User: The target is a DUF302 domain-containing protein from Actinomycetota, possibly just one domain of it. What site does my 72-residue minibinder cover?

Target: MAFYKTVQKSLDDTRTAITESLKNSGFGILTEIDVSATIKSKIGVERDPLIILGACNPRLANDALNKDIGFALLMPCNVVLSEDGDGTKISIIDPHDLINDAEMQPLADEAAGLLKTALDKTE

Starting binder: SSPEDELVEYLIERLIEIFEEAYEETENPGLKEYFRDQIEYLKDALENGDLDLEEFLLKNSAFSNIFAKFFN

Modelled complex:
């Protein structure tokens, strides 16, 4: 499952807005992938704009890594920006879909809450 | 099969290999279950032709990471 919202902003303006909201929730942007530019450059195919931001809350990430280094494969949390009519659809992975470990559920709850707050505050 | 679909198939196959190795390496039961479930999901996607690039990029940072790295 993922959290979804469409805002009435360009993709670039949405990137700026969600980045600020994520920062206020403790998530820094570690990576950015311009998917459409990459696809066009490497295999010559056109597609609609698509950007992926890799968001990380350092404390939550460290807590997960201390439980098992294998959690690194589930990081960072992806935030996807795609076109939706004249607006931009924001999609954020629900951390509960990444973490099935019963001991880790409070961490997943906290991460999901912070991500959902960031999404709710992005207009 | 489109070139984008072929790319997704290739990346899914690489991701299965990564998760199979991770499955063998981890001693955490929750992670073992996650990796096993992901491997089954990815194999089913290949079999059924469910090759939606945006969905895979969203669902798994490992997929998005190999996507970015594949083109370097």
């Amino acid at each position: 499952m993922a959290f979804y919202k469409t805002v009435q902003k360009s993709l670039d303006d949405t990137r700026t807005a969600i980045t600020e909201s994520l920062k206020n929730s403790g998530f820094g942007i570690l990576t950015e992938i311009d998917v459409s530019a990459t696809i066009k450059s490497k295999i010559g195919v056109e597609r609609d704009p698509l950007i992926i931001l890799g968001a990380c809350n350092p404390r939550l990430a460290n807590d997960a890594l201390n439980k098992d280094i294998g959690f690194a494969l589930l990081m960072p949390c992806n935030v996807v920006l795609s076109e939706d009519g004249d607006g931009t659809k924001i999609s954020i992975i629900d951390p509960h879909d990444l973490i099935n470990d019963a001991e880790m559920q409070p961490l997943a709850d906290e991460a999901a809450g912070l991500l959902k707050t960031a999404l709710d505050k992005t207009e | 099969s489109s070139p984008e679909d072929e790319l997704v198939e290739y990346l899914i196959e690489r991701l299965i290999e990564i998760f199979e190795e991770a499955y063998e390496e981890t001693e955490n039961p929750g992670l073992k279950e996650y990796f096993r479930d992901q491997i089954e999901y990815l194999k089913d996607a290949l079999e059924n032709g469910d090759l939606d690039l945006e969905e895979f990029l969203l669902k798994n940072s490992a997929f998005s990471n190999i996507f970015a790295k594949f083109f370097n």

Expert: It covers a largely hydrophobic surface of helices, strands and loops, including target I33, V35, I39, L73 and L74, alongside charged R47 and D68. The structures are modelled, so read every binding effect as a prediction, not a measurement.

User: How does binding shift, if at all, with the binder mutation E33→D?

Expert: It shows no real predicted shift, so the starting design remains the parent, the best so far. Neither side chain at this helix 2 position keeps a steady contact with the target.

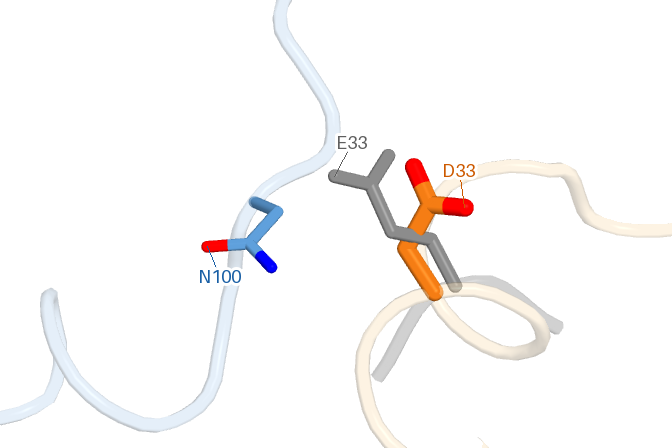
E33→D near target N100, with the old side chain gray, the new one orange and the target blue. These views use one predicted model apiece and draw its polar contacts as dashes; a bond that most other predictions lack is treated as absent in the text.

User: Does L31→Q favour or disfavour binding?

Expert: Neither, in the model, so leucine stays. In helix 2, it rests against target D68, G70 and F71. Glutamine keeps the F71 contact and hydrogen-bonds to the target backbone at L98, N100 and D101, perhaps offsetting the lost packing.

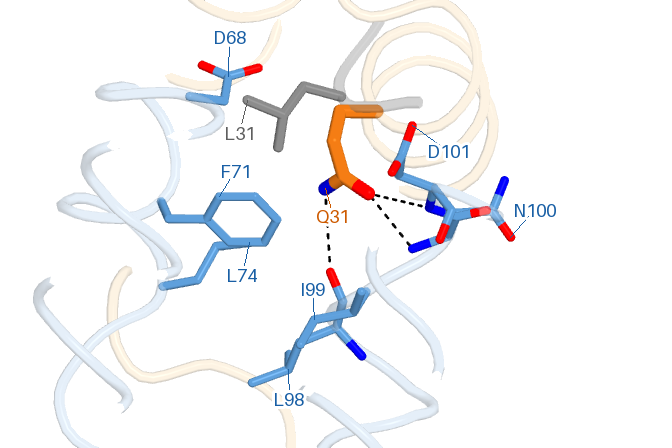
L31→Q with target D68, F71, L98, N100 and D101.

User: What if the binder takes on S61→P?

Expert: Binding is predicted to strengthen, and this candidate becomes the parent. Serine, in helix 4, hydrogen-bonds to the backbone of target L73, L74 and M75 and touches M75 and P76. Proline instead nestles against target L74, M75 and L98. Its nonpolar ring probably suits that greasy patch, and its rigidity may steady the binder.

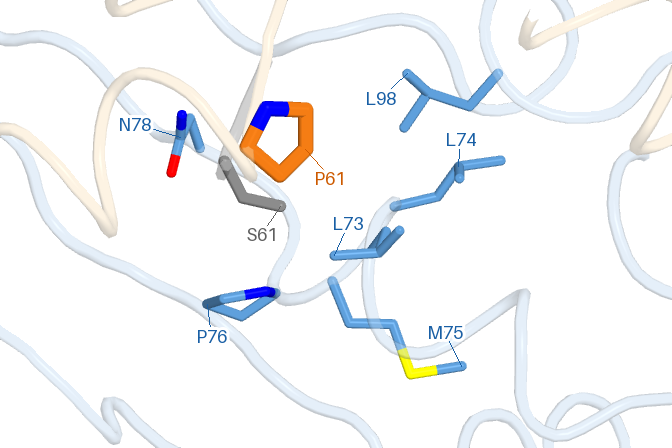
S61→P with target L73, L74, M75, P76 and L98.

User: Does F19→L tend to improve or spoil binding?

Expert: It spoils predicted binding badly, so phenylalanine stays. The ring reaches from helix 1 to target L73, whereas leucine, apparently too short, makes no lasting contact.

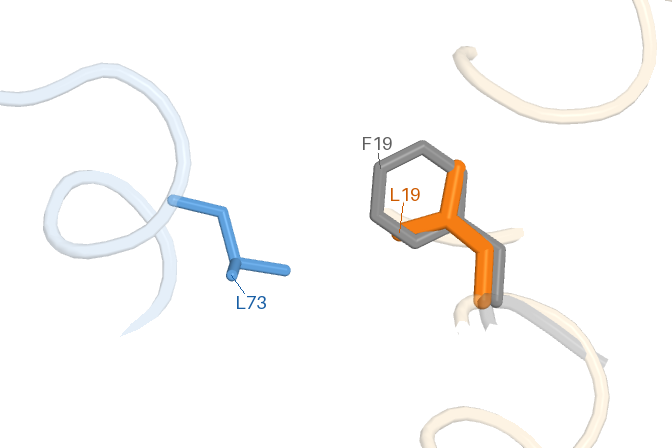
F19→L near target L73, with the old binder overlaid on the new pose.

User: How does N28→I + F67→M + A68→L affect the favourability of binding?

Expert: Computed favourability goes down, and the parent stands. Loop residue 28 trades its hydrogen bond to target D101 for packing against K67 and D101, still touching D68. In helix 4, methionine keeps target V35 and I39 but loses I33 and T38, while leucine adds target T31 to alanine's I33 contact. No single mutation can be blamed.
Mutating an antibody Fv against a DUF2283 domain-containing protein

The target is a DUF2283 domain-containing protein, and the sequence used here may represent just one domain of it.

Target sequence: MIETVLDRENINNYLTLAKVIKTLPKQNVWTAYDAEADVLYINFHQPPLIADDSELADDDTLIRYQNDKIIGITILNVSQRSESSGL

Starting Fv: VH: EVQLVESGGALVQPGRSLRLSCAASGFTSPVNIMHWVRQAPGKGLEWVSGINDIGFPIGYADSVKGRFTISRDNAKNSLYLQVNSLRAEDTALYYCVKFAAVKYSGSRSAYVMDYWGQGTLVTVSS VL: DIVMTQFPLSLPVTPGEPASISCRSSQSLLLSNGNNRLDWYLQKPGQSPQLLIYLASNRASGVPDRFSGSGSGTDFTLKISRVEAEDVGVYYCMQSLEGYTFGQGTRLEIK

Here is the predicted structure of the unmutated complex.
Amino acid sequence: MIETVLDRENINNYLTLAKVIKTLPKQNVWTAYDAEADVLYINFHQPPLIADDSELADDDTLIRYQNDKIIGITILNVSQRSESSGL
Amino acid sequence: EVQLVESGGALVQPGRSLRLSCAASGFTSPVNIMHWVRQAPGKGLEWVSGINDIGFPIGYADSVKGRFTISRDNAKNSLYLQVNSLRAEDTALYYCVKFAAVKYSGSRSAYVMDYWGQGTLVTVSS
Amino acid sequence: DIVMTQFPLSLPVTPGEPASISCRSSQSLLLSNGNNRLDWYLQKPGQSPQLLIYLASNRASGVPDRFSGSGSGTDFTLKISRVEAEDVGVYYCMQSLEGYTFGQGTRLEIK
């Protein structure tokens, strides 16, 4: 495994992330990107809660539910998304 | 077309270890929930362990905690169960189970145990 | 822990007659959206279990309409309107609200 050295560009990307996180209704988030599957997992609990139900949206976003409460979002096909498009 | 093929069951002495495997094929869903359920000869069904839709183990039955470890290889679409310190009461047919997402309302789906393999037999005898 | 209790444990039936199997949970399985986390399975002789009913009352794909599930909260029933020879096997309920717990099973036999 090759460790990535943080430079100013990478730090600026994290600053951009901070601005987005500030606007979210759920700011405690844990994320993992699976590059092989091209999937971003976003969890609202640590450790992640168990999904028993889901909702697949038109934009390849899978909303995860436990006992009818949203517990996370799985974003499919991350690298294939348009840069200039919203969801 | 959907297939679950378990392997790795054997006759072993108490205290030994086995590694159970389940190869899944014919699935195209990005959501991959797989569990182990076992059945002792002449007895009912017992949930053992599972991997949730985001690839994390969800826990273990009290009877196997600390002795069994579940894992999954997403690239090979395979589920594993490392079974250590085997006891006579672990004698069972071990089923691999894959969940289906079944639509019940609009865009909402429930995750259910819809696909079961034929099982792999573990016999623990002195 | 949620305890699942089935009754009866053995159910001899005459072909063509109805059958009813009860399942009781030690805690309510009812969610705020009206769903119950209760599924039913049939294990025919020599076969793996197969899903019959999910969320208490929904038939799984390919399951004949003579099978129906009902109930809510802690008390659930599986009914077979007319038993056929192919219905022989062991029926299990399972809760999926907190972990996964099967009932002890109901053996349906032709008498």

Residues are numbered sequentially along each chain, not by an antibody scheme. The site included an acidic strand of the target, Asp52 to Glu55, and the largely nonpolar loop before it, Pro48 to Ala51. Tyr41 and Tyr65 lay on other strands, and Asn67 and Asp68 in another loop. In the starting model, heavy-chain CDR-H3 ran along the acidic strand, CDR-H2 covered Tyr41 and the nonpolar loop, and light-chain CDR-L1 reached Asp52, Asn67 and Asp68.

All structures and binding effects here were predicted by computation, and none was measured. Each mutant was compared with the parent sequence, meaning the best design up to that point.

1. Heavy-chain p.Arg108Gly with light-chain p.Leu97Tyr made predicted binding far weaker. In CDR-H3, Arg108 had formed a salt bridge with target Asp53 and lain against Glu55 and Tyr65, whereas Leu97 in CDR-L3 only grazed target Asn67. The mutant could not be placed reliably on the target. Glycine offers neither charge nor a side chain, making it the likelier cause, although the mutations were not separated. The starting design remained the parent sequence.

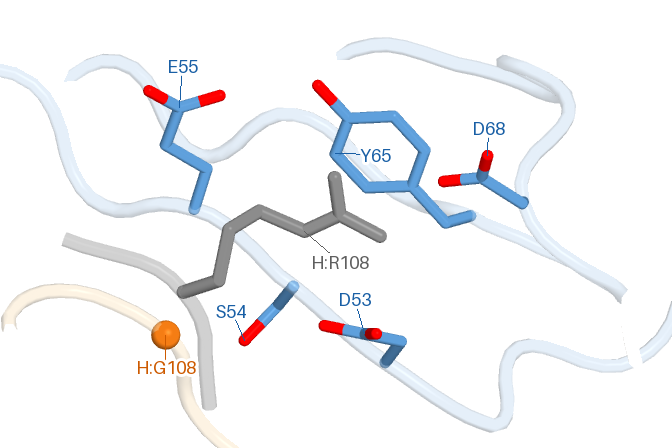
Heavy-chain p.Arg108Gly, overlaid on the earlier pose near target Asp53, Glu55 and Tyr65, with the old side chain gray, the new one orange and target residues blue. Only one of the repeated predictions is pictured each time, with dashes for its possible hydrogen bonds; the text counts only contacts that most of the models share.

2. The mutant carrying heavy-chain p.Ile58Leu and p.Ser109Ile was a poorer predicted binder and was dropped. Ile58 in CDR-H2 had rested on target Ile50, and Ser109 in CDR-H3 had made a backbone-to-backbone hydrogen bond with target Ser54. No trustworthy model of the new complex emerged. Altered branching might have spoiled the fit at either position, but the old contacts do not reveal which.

####

Reply with the lines from the first line of the entries through the line that contains "16, 4: 499952807005992938704009890594920006879909809450", repeated exactly with both ends kept, and with nothing else.

**Task response**.
User: The target is a DUF302 domain-containing protein from Actinomycetota, possibly just one domain of it. What site does my 72-residue minibinder cover?

Target: MAFYKTVQKSLDDTRTAITESLKNSGFGILTEIDVSATIKSKIGVERDPLIILGACNPRLANDALNKDIGFALLMPCNVVLSEDGDGTKISIIDPHDLINDAEMQPLADEAAGLLKTALDKTE

Starting binder: SSPEDELVEYLIERLIEIFEEAYEETENPGLKEYFRDQIEYLKDALENGDLDLEEFLLKNSAFSNIFAKFFN

Modelled complex:
């Protein structure tokens, strides 16, 4: 499952807005992938704009890594920006879909809450 | 099969290999279950032709990471 919202902003303006909201929730942007530019450059195919931001809350990430280094494969949390009519659809992975470990559920709850707050505050 | 679909198939196959190795390496039961479930999901996607690039990029940072790295 993922959290979804469409805002009435360009993709670039949405990137700026969600980045600020994520920062206020403790998530820094570690990576950015311009998917459409990459696809066009490497295999010559056109597609609609698509950007992926890799968001990380350092404390939550460290807590997960201390439980098992294998959690690194589930990081960072992806935030996807795609076109939706004249607006931009924001999609954020629900951390509960990444973490099935019963001991880790409070961490997943906290991460999901912070991500959902960031999404709710992005207009 | 489109070139984008072929790319997704290739990346899914690489991701299965990564998760199979991770499955063998981890001693955490929750992670073992996650990796096993992901491997089954990815194999089913290949079999059924469910090759939606945006969905895979969203669902798994490992997929998005190999996507970015594949083109370097």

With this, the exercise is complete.